I have been using the X5 for a while now, but mostly on a Late 2012 iMac under TB1.
On TB3, my X5 gets slightly better read speeds than you, @ almost 2700MBps, but my write speeds are much slower than yours @ 1100MBps.
Just a note, I replaced the 500GB NVMe that came with the X5 with a 1TB Samsung 970 Pro Plus, and after doing this the write speeds dropped by about 15% on TB1. The read speeds were unaffected.
I suspect that using a different NVMe that came with the X5 is affecting my write speeds.
Read speeds are great, and similar to what I get on an Apple 1TB SSD on the M1 Macs.
How warm does the drive get under heavy write loads?
As of getting warm - hard to tell yet since I've only did a few short benchmark.
A while back, there was some claims that the Samsung X5 overheats, but this isn't true. The case gets pretty warm as it is passively cooled, but it doesn't overheat.
I did some tests, and at idle, the X5 is hotter than Apple's blade SSD in the iMac, but under load, it actually stays cooler than Apple's internal blade SSD. The internal temps of the X5 also is cooler than what others have been reporting on other TB3 NVMe drives.
But....
The X5 drives with older firmware had a big issue where the temperature threshold at which the drive starts to throttle was set too low leading to throttling to USB2 speeds under sustain writes of 100+ GB writes.
This would be really noticeable in situations like cloning a boot drive, or doing large back ups to the X5.

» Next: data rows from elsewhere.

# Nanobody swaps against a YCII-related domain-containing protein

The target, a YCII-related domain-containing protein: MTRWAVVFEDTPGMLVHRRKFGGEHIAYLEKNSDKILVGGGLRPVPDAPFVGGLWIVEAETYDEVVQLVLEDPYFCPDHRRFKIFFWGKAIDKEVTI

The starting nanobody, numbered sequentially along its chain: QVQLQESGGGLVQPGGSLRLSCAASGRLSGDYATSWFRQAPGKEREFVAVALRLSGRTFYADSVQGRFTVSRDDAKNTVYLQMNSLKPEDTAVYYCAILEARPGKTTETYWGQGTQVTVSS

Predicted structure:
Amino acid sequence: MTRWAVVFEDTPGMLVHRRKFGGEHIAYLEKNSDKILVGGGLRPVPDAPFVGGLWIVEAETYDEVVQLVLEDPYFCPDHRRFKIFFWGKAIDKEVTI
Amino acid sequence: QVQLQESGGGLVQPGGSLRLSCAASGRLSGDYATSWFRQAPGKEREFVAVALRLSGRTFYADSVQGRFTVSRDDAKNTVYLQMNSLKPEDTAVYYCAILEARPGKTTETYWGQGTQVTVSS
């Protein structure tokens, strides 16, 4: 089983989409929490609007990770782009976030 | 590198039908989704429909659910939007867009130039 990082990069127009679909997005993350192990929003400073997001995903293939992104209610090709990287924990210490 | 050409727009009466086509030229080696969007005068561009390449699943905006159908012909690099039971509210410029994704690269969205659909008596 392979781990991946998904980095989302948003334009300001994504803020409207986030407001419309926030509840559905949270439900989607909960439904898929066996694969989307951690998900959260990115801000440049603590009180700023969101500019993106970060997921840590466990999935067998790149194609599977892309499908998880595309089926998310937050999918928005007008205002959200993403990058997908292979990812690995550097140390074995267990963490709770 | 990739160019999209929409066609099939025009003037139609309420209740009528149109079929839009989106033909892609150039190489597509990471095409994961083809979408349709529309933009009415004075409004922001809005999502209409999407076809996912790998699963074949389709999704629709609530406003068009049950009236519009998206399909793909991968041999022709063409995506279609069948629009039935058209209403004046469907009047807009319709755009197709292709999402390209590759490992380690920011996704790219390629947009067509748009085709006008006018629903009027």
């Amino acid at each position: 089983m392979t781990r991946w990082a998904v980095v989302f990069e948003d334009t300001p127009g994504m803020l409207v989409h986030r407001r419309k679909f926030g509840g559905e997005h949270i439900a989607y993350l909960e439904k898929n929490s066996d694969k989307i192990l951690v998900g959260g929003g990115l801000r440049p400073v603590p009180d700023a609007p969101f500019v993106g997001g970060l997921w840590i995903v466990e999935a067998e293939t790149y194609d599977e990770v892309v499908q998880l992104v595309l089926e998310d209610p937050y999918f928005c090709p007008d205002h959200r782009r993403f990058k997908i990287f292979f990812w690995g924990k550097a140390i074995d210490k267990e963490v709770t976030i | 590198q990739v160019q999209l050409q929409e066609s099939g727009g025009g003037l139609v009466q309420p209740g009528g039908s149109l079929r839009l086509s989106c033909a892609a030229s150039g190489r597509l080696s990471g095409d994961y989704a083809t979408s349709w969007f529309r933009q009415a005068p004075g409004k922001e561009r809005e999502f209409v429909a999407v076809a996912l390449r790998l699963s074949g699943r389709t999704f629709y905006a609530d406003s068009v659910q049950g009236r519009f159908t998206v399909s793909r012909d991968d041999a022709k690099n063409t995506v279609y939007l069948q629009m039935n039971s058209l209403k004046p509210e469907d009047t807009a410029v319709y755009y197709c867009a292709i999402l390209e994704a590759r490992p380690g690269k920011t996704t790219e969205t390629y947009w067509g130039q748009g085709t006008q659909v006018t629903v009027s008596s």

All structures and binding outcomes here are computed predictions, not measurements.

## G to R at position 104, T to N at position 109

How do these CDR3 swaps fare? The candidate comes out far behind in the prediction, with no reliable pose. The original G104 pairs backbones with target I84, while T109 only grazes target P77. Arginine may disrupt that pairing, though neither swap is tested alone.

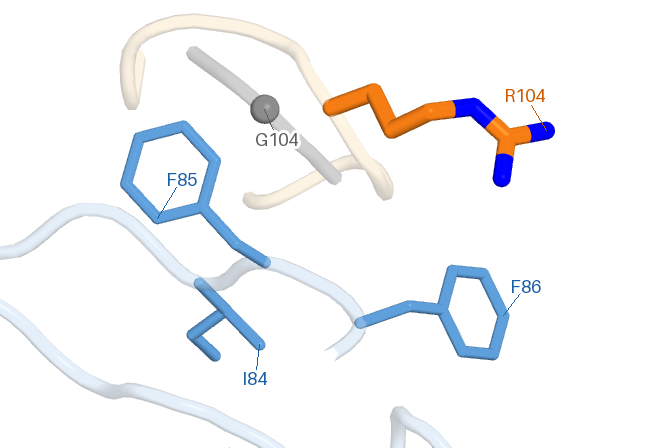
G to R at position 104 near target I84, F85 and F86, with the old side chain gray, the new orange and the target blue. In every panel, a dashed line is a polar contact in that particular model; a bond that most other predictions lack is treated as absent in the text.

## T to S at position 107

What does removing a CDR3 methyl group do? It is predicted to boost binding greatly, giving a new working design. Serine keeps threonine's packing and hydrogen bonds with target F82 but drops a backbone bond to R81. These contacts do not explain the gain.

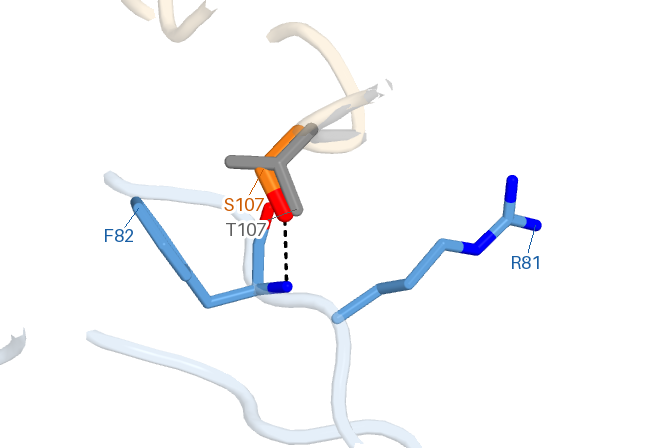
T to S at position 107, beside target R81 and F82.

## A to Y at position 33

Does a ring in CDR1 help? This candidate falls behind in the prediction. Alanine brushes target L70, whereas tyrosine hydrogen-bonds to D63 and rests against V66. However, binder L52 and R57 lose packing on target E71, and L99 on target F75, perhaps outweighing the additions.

In situations like using the X5 as a boot drive, this throttling issue would most likely never happen, as it would only happen on long, not-stop sustained writes, and read speeds would never throttle.
It would also not happen on BMDST, even if testing it for hours due to the nature of the back and forth, read and write testing.
The newer firmware was supposed to fix this issue, and I think most X5 units today probably have the newer firmware, but I have read that people with older firmware were having issues updating it.